Talkers Magazine
- Talkers magazine cover, showing Randi Rhodes, Dec. 2005/Jan. 2006 issue
- Frequency: 10 per year
- Publisher: Michael Harrison
- Founder: Michael Harrison
- Founded: 1990
- Company: Talk Media Inc.
- Country: United States
- Based in: Longmeadow, Massachusetts
- Language: English
- Website: www.talkers.com
- OCLC: 1113466086

= Talkers Magazine =

American talk radio publication

Talkers Magazine is a trade-industry publication related to talk radio in the United States. Its slogan is "The Bible of Talk Radio and the New Talk Media". In addition to radio, it also covers talk shows on broadcast and cable television, as well as Internet-only shows and podcasting.

==History==
Talkers was launched in summer 1990 by current publisher Michael Harrison. It publishes 10 issues per year from Longmeadow, Massachusetts. The magazine is owned by Talk Media, Inc.

Twice a year, Talkers publishes an estimate of the audience size for most-listened-to radio talk shows, based partially on Nielsen ratings but with substantial non-scientific and opinion-based alteration (and corresponding bias) from the Talkers editorial board.

The magazine also publishes a yearly "Heavy Hundred," a completely subjective power ranking of the nation's talk radio hosts. Beginning in 2006, it published the "Talkers 250" to expound on the "Heavy Hundred", listing #101 to #250, though in alphabetical order by genre instead of order of importance. In 2002, it published a list of the top 25 radio and television talk shows each of all time. In 2009, it published the Frontier Fifty, listing in alphabetical order a "Selection of Outstanding Talk Media Webcasters."

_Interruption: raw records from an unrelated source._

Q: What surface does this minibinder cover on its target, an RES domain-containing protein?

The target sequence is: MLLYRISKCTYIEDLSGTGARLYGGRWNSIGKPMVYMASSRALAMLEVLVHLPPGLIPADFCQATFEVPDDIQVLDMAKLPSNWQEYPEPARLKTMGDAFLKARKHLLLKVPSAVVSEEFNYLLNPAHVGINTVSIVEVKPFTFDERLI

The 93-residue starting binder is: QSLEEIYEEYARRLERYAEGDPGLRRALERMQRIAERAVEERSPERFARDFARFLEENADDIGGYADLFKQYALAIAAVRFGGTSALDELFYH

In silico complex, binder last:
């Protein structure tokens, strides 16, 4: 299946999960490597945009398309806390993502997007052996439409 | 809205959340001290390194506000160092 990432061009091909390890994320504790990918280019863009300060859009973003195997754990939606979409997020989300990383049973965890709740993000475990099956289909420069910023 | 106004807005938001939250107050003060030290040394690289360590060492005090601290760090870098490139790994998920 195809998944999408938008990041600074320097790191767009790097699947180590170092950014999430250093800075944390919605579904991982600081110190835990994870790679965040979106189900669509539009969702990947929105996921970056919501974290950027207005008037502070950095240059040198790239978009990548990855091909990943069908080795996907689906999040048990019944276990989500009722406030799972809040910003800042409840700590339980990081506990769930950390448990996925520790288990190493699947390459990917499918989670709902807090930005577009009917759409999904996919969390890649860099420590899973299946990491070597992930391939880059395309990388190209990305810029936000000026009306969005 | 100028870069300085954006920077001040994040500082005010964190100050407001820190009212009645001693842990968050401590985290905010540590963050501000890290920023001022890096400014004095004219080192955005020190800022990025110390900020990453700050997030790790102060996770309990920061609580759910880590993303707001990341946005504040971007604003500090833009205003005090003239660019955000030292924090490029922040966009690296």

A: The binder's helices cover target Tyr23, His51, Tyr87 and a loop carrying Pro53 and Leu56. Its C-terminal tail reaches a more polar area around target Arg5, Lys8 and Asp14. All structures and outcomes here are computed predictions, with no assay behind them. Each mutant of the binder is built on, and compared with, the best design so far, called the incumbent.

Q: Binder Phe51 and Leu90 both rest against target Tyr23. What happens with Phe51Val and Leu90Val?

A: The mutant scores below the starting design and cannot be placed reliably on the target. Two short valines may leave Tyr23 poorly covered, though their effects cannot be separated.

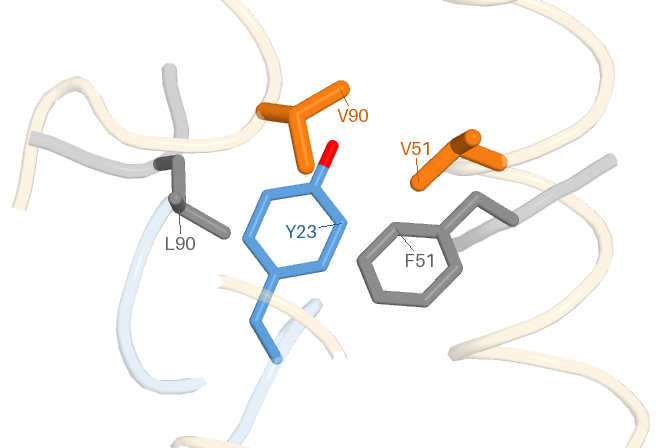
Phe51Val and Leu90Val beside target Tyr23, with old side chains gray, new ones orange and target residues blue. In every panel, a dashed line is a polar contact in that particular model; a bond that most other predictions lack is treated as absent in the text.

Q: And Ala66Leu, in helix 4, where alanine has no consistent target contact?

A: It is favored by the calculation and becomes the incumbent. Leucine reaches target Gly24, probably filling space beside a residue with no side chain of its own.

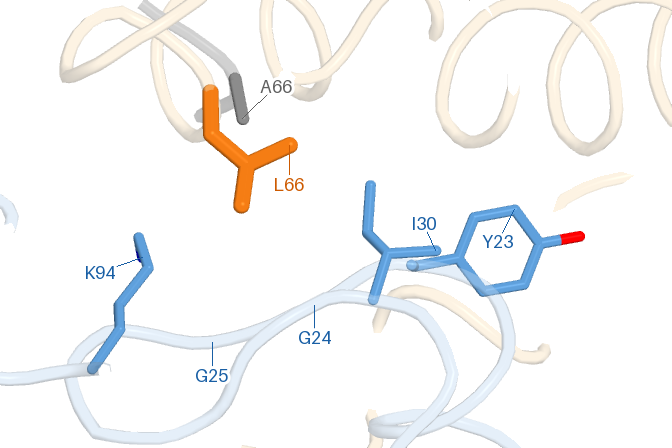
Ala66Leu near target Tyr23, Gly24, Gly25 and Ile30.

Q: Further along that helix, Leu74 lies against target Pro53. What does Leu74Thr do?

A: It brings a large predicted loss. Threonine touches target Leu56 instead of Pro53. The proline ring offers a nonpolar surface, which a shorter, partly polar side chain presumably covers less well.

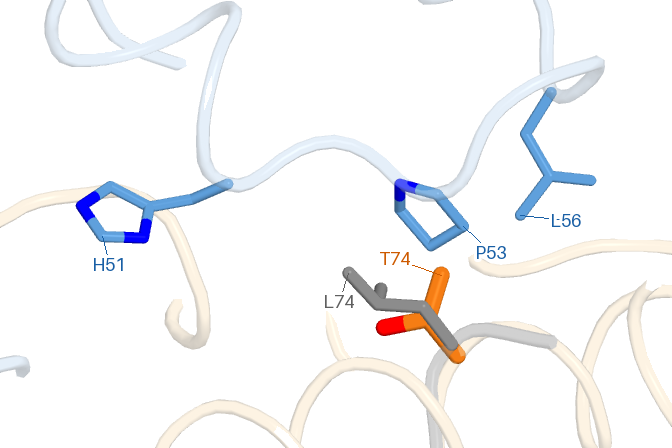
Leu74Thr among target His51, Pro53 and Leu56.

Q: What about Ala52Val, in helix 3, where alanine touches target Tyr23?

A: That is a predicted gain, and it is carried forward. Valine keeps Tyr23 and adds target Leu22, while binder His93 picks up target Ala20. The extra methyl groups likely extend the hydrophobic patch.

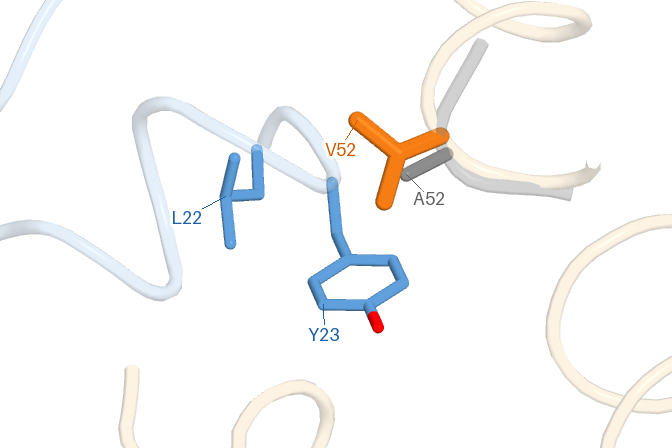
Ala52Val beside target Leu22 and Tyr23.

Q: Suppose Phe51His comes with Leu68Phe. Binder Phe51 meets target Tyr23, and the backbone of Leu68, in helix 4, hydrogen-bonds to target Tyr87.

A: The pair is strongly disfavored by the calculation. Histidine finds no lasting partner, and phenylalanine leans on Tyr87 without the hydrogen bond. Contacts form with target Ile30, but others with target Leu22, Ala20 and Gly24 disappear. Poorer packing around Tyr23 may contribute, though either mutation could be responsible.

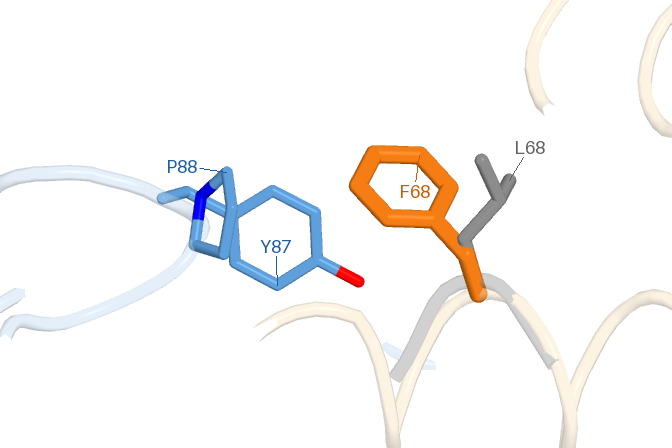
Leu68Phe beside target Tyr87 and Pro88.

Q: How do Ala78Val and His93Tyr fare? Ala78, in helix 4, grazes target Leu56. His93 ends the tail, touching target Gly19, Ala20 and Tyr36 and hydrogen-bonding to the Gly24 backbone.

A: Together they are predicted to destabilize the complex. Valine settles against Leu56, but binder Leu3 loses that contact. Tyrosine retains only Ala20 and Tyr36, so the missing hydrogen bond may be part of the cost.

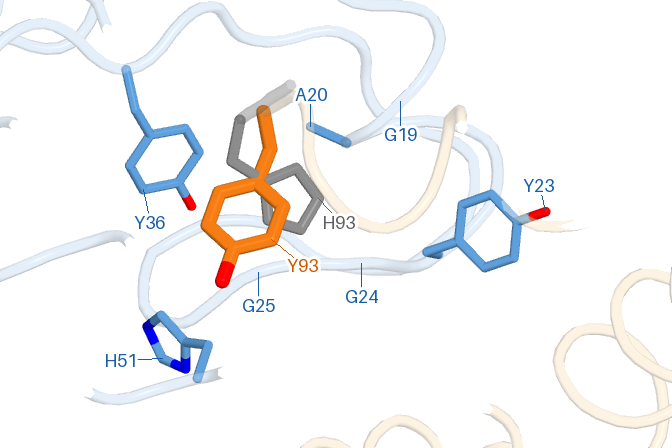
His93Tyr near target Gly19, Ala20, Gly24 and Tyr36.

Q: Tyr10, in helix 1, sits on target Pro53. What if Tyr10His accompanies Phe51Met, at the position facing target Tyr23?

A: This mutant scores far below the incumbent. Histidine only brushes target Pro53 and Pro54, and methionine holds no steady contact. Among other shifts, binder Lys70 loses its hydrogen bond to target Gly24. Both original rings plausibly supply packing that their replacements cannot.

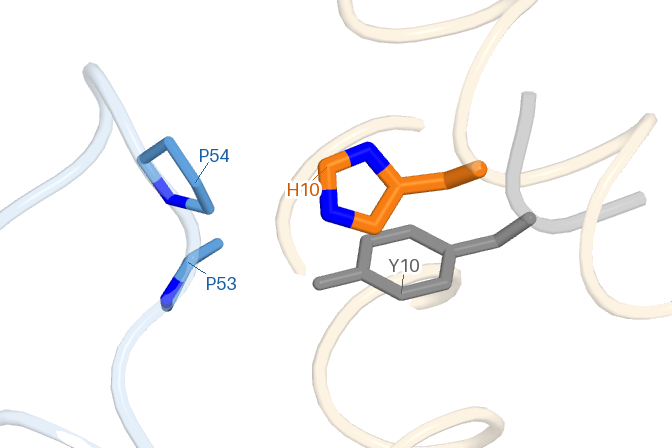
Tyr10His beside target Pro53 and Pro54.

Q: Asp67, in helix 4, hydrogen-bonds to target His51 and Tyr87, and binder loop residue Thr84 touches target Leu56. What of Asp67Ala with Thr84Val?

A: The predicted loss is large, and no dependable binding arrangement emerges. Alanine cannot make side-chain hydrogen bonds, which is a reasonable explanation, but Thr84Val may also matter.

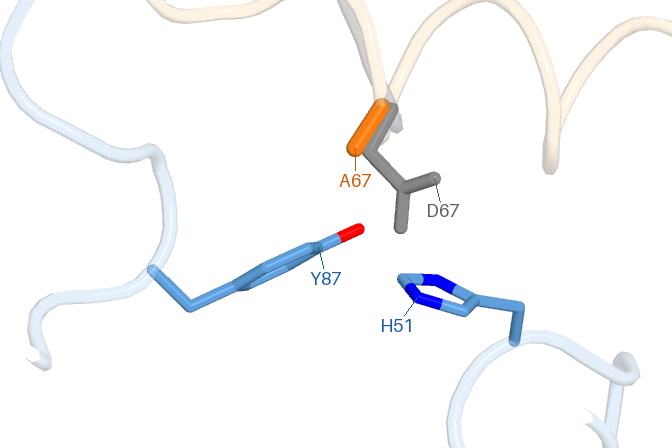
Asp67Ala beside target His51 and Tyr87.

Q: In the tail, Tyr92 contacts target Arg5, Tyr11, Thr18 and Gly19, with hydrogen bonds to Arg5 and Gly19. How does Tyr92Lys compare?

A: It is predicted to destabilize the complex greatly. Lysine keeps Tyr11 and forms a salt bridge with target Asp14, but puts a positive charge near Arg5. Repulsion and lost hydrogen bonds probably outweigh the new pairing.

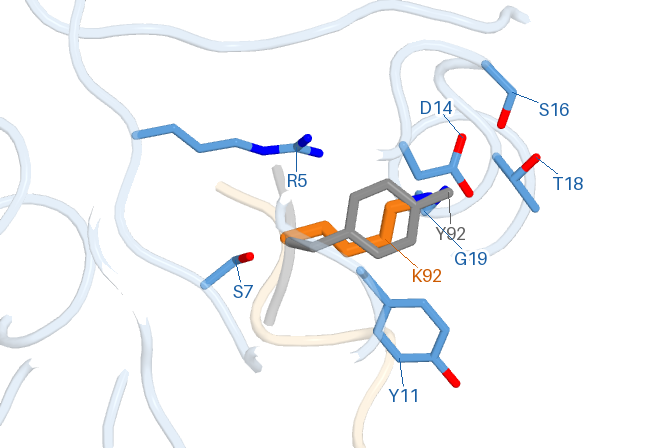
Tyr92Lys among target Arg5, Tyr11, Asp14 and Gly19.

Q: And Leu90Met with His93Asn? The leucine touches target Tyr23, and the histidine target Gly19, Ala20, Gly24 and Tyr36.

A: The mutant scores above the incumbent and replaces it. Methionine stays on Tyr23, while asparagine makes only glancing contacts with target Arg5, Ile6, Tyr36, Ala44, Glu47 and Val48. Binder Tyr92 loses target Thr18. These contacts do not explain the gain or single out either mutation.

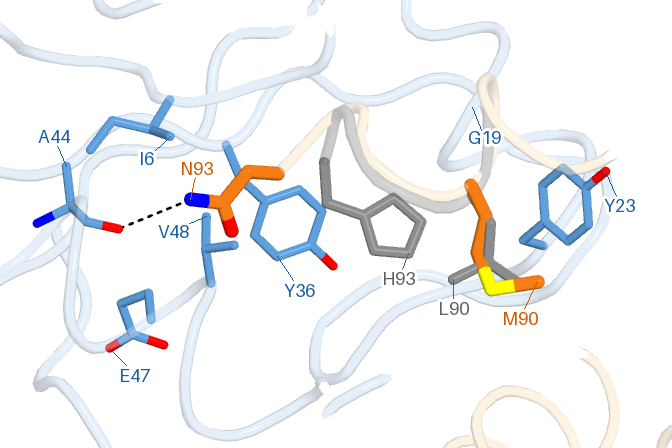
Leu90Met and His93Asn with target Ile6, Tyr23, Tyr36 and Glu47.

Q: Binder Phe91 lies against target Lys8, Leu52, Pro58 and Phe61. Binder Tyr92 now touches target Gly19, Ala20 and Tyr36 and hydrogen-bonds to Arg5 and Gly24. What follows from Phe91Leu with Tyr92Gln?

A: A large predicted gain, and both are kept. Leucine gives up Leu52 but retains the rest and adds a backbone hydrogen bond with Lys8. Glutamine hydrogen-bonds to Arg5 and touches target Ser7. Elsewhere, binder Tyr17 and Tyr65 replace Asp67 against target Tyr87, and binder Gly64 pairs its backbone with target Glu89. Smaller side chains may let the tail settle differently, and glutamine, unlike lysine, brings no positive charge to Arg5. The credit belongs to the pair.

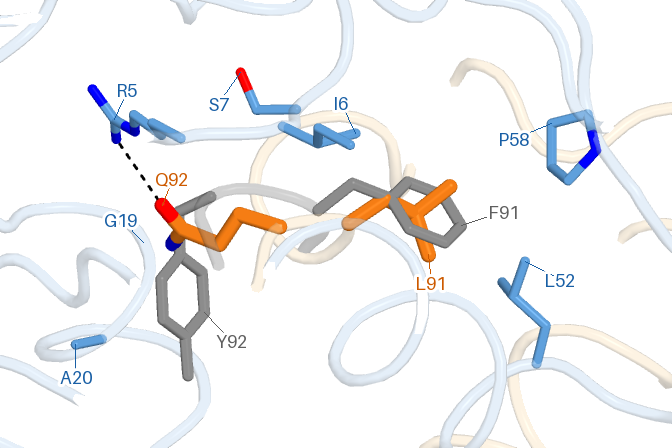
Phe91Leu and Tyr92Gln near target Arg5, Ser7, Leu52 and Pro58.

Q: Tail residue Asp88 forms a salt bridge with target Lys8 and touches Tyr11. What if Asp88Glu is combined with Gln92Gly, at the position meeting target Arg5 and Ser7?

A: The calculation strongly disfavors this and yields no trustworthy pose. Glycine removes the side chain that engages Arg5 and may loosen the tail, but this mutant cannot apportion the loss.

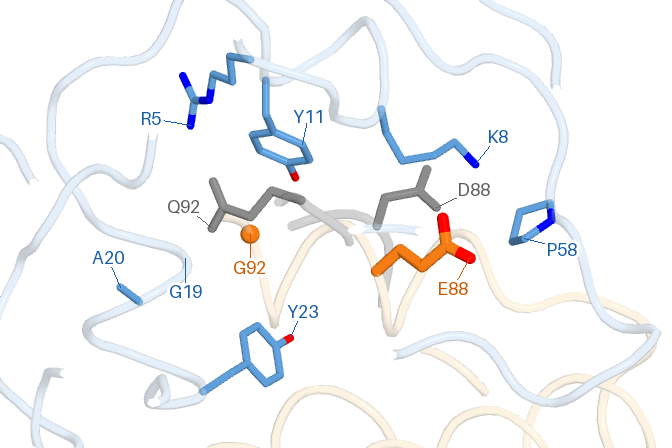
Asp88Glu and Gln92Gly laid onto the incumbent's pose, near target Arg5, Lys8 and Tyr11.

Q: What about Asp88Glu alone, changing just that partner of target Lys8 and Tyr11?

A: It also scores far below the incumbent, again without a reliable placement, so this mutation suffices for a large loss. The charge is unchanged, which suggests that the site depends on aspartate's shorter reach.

Talkers also compiles the weekly "Talkers Ten," a countdown of the most popular topics on talk radio in a given week. The countdown has typically been broadcast on Doug Stephan's program.

==Online==
The magazine's online version is TALKERS.com, which provides free access to all content from the print version. Talkers also produces its own original podcasts via their sister site, PodJockey.com.

Talkers acquired RadioInfo.com, a radio news and information site previously owned and operated by the estate of Doug Fleming, in August 2012. That site's message boards would continue to be held by the Fleming estate.